---- SUPPLIED ENTRIES
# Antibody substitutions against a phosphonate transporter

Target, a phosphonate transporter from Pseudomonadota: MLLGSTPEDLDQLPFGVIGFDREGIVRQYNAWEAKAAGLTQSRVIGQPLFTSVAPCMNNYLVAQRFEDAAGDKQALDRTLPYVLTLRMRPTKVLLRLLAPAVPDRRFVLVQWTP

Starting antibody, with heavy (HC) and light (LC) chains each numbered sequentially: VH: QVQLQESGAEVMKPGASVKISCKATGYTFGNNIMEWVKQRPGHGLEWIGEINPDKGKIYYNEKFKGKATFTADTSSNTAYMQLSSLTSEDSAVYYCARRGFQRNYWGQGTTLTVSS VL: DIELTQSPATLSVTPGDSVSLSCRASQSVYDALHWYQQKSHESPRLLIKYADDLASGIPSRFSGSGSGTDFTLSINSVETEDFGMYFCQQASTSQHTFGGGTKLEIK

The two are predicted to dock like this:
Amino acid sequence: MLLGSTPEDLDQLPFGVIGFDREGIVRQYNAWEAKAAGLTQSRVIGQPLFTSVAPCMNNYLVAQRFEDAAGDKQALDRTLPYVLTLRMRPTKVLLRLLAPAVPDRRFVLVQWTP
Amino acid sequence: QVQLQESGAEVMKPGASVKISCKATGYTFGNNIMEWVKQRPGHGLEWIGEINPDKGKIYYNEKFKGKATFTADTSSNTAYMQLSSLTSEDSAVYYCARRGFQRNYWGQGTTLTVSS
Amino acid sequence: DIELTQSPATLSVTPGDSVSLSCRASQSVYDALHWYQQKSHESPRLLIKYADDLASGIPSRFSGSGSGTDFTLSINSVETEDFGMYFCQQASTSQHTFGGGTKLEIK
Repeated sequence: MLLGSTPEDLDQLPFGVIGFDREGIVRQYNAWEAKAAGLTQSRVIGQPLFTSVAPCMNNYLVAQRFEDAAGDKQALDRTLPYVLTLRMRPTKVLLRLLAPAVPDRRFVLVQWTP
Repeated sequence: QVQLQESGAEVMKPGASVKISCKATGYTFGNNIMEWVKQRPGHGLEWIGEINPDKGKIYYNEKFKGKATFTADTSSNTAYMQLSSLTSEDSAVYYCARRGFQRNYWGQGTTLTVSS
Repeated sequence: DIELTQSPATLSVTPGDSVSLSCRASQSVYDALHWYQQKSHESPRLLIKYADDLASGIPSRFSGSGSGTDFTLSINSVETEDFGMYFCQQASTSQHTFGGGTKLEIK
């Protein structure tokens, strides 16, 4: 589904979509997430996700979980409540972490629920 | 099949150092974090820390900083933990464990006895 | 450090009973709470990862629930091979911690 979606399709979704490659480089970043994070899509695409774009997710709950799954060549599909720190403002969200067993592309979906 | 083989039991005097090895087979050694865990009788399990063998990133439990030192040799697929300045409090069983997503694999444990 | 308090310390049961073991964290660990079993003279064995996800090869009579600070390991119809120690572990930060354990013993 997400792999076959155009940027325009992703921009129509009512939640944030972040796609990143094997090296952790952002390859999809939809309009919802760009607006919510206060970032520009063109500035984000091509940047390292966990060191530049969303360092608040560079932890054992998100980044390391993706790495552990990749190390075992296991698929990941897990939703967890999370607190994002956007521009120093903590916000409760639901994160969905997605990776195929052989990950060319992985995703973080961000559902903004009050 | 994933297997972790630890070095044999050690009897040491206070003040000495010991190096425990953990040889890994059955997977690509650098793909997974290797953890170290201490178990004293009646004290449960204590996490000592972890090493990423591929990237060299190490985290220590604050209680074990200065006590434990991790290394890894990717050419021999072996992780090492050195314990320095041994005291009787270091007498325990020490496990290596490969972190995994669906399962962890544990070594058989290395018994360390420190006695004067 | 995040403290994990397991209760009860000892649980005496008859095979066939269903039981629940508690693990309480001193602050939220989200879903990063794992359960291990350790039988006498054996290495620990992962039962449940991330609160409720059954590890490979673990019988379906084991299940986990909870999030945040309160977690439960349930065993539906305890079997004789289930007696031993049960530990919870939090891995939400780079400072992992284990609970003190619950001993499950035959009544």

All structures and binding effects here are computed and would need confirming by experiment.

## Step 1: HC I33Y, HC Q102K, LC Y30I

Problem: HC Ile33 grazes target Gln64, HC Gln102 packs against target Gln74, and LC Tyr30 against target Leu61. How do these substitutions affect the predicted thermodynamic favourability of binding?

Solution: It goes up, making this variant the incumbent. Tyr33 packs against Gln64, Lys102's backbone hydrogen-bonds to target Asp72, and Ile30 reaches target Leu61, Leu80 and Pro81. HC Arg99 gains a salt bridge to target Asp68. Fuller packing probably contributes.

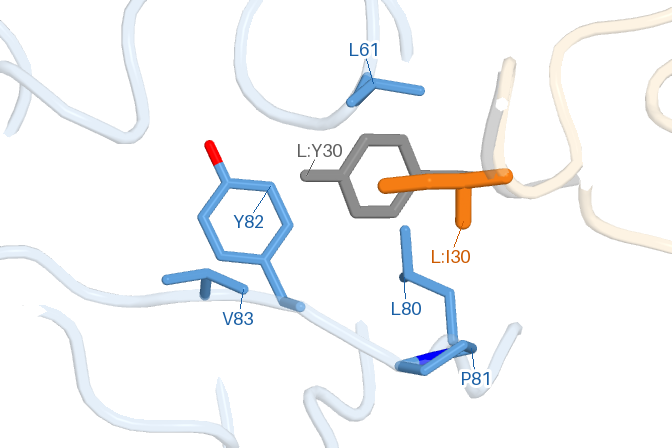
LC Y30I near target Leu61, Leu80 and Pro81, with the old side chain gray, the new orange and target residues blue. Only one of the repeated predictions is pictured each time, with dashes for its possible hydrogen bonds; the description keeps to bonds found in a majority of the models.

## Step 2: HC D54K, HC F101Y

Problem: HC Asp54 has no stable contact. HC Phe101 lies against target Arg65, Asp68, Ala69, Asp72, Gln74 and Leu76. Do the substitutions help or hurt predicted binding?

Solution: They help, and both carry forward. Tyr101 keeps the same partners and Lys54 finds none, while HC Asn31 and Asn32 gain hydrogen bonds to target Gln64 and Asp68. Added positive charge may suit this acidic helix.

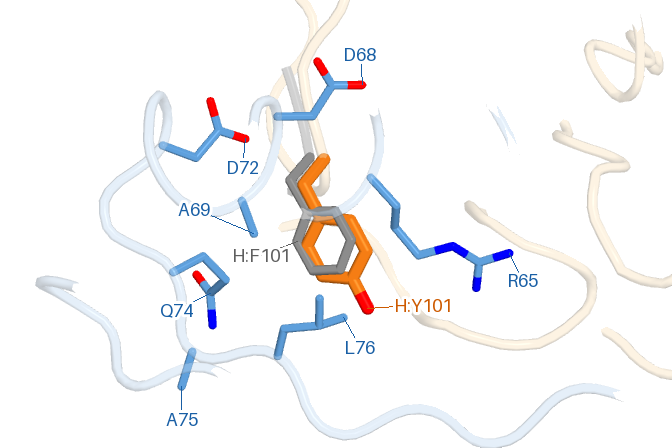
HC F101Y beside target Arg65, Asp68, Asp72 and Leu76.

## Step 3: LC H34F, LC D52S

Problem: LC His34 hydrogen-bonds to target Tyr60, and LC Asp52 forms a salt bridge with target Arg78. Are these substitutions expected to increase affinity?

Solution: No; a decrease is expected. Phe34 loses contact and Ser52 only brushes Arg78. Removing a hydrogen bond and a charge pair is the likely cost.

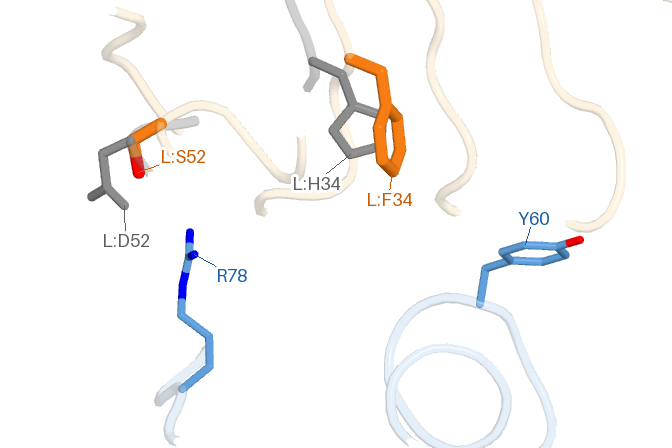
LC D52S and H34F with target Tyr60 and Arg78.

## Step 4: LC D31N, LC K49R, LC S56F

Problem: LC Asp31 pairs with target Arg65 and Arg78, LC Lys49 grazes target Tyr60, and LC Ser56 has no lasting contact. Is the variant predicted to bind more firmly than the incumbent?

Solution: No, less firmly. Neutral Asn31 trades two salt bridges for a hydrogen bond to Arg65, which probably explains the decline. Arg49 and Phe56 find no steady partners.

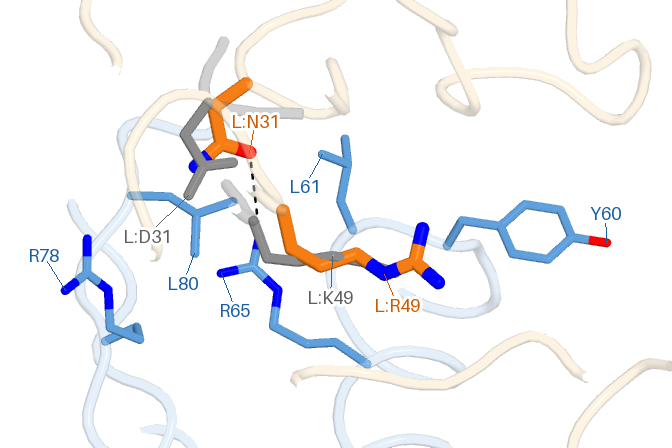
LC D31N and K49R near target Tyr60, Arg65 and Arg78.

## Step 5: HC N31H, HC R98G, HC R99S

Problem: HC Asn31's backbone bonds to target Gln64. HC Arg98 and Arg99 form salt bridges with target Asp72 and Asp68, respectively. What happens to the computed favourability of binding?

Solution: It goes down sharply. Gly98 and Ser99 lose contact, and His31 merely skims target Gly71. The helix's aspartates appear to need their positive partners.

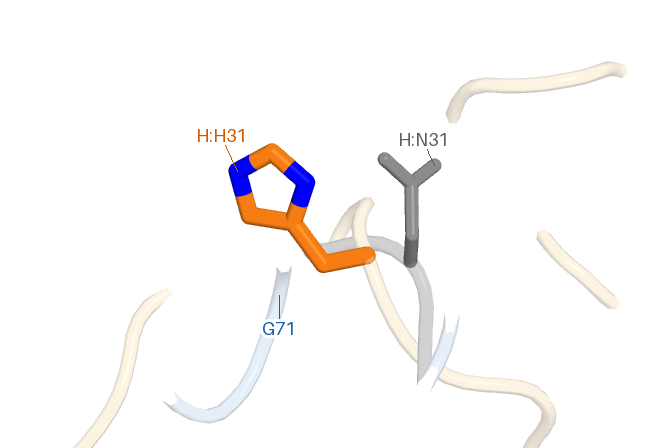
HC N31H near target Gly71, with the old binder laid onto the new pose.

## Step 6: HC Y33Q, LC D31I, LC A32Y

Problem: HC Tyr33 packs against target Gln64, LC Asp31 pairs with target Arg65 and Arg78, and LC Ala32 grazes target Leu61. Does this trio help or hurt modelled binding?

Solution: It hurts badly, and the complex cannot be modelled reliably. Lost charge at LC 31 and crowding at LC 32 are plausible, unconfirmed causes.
--------
---- SUPPLIED ENTRIES
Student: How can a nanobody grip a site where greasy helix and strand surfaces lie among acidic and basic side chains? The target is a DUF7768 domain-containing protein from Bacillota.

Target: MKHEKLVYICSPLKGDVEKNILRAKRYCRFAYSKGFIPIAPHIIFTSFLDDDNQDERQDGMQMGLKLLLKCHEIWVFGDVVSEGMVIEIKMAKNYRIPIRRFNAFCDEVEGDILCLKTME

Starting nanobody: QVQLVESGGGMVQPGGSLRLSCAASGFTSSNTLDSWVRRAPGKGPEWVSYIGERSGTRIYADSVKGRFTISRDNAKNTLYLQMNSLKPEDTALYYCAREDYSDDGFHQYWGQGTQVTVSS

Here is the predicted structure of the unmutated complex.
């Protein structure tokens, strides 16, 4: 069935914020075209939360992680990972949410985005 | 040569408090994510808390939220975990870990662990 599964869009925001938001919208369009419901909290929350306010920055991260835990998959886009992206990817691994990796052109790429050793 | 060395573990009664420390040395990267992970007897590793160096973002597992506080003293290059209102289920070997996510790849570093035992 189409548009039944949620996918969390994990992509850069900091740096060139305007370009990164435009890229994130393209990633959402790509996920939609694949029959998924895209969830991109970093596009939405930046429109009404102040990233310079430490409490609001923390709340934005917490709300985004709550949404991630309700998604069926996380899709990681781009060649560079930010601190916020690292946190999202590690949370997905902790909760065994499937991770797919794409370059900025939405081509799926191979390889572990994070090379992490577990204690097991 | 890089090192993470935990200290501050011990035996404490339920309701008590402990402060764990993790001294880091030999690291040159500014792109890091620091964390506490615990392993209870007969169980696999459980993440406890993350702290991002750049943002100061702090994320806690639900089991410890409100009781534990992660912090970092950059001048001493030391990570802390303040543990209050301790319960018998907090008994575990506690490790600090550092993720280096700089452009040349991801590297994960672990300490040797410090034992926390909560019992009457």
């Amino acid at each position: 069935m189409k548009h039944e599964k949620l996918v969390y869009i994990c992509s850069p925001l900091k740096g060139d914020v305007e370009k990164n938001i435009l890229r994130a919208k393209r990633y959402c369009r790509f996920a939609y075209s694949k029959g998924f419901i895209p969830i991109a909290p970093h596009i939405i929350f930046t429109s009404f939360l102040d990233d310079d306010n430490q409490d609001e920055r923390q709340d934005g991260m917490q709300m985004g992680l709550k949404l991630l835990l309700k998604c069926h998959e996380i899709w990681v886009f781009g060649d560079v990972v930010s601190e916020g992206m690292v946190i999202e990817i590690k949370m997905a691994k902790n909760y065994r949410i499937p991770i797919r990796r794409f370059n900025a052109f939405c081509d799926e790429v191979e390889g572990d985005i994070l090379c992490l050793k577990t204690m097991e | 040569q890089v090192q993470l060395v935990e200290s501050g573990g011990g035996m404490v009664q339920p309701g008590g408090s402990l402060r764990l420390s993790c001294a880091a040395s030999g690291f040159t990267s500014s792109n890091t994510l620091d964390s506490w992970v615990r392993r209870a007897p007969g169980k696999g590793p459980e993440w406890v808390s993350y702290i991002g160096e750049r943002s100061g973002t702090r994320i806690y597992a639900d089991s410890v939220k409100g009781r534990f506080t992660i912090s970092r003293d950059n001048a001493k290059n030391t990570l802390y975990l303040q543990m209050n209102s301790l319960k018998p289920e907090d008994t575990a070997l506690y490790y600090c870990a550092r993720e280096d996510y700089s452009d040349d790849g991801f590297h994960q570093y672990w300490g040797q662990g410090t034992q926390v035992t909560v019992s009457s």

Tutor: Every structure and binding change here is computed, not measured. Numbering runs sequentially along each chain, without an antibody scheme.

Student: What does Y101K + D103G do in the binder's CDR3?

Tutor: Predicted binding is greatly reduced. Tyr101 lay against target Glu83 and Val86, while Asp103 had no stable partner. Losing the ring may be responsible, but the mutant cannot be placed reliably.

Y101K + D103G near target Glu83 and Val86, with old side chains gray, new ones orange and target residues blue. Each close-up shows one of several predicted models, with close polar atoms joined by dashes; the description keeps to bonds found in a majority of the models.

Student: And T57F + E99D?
--------
**WHAT THE TASK REQUIRES:**
Scanning the data above, copy out every line where "need" is found.

**WRITTEN ANSWER:**
All structures and binding effects here are computed and would need confirming by experiment.
Solution: It goes down sharply. Gly98 and Ser99 lose contact, and His31 merely skims target Gly71. The helix's aspartates appear to need their positive partners.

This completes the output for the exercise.